* _WHAT YOU ARE ASKED TO DO_:
In the material below, find the line with "## Helix 2 and strand 1" and the line with "In strand 1, A40→W", then output both and every line between them exactly, omitting pictures.
··········
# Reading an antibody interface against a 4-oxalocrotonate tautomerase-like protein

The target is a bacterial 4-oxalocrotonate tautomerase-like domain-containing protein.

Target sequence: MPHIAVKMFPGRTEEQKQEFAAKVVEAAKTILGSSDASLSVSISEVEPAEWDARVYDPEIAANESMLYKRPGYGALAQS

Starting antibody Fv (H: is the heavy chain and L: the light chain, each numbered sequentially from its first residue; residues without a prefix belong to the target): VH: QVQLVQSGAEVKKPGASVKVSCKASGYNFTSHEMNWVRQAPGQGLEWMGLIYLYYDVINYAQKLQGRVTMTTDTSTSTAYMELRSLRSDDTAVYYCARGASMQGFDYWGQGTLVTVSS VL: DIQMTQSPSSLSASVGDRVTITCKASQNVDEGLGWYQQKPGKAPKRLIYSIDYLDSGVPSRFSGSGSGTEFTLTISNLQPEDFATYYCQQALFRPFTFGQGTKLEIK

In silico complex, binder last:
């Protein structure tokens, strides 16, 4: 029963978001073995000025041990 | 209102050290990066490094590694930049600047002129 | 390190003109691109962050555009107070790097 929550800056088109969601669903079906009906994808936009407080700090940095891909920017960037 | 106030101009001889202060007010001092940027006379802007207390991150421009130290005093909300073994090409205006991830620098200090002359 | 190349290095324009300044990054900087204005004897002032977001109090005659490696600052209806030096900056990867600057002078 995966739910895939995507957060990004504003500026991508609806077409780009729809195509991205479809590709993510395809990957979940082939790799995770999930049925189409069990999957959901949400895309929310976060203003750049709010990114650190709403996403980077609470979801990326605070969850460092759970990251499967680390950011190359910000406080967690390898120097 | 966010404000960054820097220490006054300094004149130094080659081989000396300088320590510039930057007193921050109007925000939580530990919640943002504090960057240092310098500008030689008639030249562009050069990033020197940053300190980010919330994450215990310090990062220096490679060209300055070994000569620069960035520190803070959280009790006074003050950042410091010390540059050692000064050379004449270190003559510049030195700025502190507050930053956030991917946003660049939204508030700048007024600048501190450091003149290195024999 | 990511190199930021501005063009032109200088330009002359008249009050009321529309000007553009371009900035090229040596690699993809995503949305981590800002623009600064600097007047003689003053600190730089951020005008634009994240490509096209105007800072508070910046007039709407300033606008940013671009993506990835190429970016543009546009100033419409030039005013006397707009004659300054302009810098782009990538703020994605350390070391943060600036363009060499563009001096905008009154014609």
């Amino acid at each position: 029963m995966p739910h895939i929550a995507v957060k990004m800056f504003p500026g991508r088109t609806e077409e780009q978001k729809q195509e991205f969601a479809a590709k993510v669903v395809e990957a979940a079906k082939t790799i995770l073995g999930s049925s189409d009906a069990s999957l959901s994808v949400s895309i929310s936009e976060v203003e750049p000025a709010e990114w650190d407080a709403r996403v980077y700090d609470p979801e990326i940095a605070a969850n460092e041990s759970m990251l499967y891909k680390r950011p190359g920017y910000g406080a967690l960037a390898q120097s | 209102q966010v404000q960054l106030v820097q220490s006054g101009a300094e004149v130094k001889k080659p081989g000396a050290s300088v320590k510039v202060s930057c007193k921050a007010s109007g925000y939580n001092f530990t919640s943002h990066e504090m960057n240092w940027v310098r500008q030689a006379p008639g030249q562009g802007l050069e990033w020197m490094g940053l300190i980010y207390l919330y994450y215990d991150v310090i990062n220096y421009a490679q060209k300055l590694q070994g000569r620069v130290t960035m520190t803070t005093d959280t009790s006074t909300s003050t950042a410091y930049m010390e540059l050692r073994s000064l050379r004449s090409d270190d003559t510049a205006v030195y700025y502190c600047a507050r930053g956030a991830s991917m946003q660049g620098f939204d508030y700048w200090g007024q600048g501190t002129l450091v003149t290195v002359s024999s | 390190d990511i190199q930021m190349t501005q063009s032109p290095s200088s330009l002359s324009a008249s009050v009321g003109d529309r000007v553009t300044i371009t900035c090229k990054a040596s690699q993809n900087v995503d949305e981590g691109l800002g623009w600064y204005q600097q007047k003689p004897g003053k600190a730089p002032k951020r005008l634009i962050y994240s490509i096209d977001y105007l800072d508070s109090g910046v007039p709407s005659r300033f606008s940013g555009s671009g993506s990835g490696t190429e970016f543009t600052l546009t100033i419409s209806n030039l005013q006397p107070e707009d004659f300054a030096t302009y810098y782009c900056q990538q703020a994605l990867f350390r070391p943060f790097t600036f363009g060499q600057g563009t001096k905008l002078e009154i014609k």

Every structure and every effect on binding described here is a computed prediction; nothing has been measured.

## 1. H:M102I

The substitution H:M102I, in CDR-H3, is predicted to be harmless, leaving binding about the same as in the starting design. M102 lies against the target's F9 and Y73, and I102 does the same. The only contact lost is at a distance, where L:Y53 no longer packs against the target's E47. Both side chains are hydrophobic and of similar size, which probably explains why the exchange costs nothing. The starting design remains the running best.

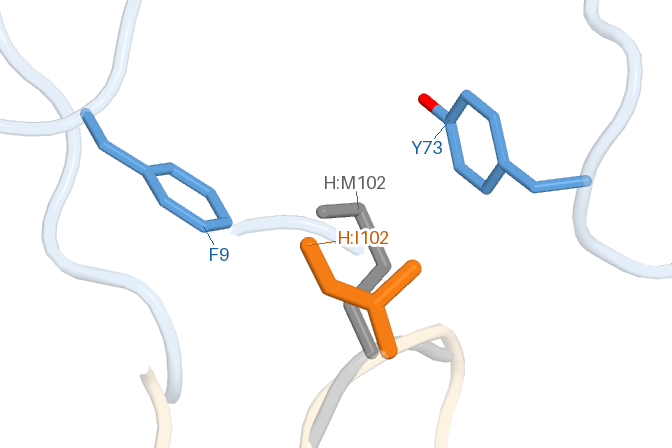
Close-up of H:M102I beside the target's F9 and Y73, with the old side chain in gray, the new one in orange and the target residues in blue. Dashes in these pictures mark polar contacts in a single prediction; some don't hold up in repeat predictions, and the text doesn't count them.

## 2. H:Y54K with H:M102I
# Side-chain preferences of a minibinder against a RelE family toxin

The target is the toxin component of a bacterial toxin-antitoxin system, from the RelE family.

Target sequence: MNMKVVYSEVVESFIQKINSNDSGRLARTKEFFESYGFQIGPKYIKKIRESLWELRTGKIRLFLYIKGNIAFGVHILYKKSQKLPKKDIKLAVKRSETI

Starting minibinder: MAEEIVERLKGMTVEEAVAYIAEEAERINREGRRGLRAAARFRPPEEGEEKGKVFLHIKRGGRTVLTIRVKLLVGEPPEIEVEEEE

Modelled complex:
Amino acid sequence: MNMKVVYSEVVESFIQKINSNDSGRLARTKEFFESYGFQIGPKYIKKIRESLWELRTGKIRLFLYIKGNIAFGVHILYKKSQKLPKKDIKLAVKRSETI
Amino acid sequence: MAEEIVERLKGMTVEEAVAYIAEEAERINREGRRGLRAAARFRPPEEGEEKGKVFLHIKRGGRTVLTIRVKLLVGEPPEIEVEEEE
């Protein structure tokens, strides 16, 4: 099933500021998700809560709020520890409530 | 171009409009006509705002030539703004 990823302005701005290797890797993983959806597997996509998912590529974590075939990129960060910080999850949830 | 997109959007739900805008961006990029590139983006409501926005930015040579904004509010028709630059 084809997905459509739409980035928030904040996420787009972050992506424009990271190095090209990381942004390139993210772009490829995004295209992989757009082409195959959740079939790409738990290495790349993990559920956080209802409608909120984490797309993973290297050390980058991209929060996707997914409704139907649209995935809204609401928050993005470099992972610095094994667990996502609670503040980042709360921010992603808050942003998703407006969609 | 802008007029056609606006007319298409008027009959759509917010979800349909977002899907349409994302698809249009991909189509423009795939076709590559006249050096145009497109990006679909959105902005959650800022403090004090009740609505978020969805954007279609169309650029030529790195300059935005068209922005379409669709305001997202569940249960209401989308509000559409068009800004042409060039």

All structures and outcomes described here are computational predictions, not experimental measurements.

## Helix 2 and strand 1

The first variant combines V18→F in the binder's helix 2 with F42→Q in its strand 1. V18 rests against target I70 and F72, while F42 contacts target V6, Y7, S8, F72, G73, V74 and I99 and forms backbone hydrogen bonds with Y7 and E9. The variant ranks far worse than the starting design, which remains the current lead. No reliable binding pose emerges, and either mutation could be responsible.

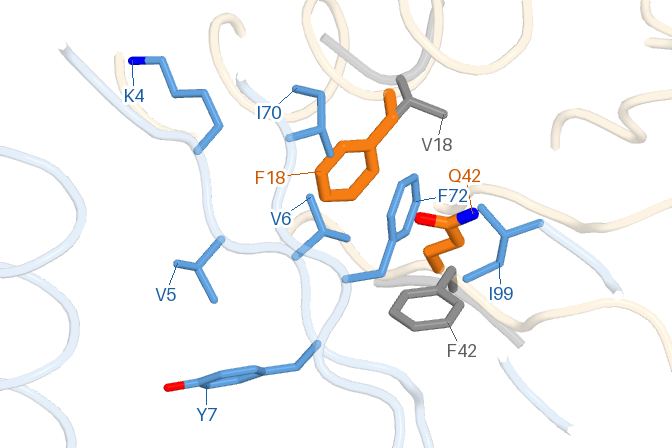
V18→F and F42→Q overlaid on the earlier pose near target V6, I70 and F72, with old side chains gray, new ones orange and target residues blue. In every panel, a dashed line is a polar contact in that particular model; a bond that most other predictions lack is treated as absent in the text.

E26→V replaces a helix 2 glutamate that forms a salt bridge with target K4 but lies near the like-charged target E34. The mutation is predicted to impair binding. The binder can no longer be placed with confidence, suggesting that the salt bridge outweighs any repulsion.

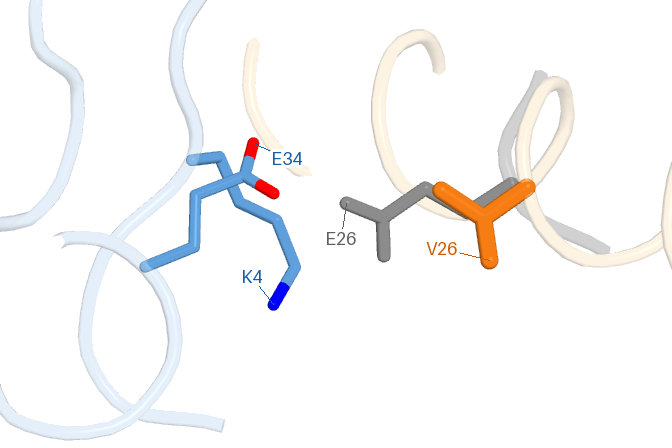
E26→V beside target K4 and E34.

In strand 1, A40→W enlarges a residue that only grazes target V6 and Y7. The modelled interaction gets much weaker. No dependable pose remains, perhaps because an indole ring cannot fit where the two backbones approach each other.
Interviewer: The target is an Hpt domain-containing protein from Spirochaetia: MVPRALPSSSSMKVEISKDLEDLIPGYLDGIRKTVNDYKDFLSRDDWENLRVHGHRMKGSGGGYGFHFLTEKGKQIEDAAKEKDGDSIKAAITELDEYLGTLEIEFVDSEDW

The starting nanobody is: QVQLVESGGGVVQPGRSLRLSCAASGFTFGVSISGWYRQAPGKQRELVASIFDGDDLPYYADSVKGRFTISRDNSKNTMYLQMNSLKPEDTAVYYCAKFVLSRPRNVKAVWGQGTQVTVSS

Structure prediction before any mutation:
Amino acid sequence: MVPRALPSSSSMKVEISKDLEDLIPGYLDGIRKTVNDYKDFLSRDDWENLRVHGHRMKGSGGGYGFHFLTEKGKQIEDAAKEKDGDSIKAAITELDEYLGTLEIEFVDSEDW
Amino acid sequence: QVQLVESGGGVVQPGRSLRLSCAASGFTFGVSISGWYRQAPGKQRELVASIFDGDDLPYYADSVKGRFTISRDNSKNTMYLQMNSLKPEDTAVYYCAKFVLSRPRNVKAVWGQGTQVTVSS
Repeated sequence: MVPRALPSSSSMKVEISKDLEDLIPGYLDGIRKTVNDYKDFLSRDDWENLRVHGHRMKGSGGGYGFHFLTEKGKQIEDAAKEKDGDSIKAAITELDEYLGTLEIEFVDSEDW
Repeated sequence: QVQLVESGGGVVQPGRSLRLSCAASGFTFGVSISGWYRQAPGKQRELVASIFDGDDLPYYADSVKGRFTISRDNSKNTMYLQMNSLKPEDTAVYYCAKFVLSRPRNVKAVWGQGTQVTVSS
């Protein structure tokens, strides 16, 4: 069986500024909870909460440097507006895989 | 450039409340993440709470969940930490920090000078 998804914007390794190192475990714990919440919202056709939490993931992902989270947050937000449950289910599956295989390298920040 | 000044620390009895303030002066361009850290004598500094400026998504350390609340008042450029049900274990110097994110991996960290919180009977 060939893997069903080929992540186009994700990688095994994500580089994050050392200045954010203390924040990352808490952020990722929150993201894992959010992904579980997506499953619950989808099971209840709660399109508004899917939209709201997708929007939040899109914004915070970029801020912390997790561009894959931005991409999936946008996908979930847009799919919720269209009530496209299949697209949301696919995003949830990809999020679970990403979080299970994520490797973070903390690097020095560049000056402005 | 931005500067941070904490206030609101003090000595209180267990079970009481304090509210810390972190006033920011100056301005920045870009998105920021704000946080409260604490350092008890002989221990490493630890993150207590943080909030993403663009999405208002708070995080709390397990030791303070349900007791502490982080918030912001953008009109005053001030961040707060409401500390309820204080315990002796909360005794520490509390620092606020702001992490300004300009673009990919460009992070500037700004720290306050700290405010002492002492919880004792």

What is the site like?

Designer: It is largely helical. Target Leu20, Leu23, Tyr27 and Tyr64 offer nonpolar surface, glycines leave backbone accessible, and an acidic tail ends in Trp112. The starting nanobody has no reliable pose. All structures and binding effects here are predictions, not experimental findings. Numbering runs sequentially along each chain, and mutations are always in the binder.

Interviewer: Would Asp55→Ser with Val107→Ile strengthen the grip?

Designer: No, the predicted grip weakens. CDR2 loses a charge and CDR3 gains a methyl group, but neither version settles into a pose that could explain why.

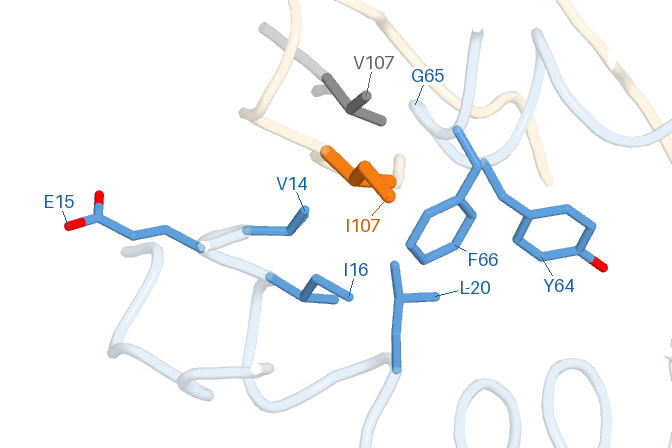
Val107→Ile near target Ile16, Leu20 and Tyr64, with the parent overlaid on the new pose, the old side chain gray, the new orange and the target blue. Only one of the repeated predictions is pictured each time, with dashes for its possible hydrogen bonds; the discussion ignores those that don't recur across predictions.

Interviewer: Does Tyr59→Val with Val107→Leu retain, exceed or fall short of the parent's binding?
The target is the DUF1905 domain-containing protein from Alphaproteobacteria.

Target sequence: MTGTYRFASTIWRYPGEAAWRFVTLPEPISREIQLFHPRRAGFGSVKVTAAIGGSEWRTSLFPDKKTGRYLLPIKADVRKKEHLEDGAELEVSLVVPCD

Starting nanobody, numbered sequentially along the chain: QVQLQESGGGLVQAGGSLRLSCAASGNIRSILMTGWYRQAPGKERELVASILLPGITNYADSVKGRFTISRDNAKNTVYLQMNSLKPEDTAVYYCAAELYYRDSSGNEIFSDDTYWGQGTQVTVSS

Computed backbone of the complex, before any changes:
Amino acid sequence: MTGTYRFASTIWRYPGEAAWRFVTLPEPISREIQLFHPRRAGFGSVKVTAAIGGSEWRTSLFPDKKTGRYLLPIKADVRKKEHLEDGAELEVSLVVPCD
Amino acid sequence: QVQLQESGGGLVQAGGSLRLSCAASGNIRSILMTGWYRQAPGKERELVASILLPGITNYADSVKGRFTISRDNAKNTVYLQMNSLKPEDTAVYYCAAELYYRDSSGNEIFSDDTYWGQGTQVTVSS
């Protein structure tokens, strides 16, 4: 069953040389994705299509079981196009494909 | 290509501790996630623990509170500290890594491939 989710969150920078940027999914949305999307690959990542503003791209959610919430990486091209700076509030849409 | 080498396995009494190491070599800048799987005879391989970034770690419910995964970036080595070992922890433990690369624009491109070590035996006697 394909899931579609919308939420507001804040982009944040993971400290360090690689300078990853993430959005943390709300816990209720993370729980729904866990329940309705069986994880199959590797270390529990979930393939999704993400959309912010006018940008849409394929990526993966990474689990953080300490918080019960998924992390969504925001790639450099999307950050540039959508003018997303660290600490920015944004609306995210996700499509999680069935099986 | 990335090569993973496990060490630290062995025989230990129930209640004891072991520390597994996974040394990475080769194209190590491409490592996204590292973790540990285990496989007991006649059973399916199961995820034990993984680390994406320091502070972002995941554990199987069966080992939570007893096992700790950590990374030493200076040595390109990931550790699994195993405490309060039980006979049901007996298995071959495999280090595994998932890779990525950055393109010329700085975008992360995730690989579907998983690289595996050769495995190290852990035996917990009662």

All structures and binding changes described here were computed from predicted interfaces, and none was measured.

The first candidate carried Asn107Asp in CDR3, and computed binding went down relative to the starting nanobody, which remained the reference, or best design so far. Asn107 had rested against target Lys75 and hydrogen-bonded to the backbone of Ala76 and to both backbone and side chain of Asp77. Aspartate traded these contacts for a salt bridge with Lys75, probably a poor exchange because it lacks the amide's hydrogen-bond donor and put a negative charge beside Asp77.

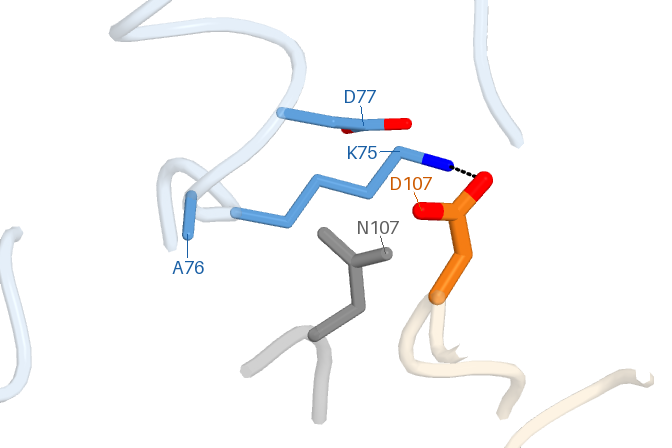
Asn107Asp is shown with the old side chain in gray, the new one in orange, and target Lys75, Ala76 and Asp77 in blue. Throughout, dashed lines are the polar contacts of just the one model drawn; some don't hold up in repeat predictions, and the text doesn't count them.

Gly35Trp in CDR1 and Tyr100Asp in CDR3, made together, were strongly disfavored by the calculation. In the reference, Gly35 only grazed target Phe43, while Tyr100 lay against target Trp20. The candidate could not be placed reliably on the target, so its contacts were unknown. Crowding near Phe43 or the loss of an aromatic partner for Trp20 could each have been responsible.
··········
* _TASK OUTPUT_:
## Helix 2 and strand 1

The first variant combines V18→F in the binder's helix 2 with F42→Q in its strand 1. V18 rests against target I70 and F72, while F42 contacts target V6, Y7, S8, F72, G73, V74 and I99 and forms backbone hydrogen bonds with Y7 and E9. The variant ranks far worse than the starting design, which remains the current lead. No reliable binding pose emerges, and either mutation could be responsible.

V18→F and F42→Q overlaid on the earlier pose near target V6, I70 and F72, with old side chains gray, new ones orange and target residues blue. In every panel, a dashed line is a polar contact in that particular model; a bond that most other predictions lack is treated as absent in the text.

E26→V replaces a helix 2 glutamate that forms a salt bridge with target K4 but lies near the like-charged target E34. The mutation is predicted to impair binding. The binder can no longer be placed with confidence, suggesting that the salt bridge outweighs any repulsion.

E26→V beside target K4 and E34.

In strand 1, A40→W enlarges a residue that only grazes target V6 and Y7. The modelled interaction gets much weaker. No dependable pose remains, perhaps because an indole ring cannot fit where the two backbones approach each other.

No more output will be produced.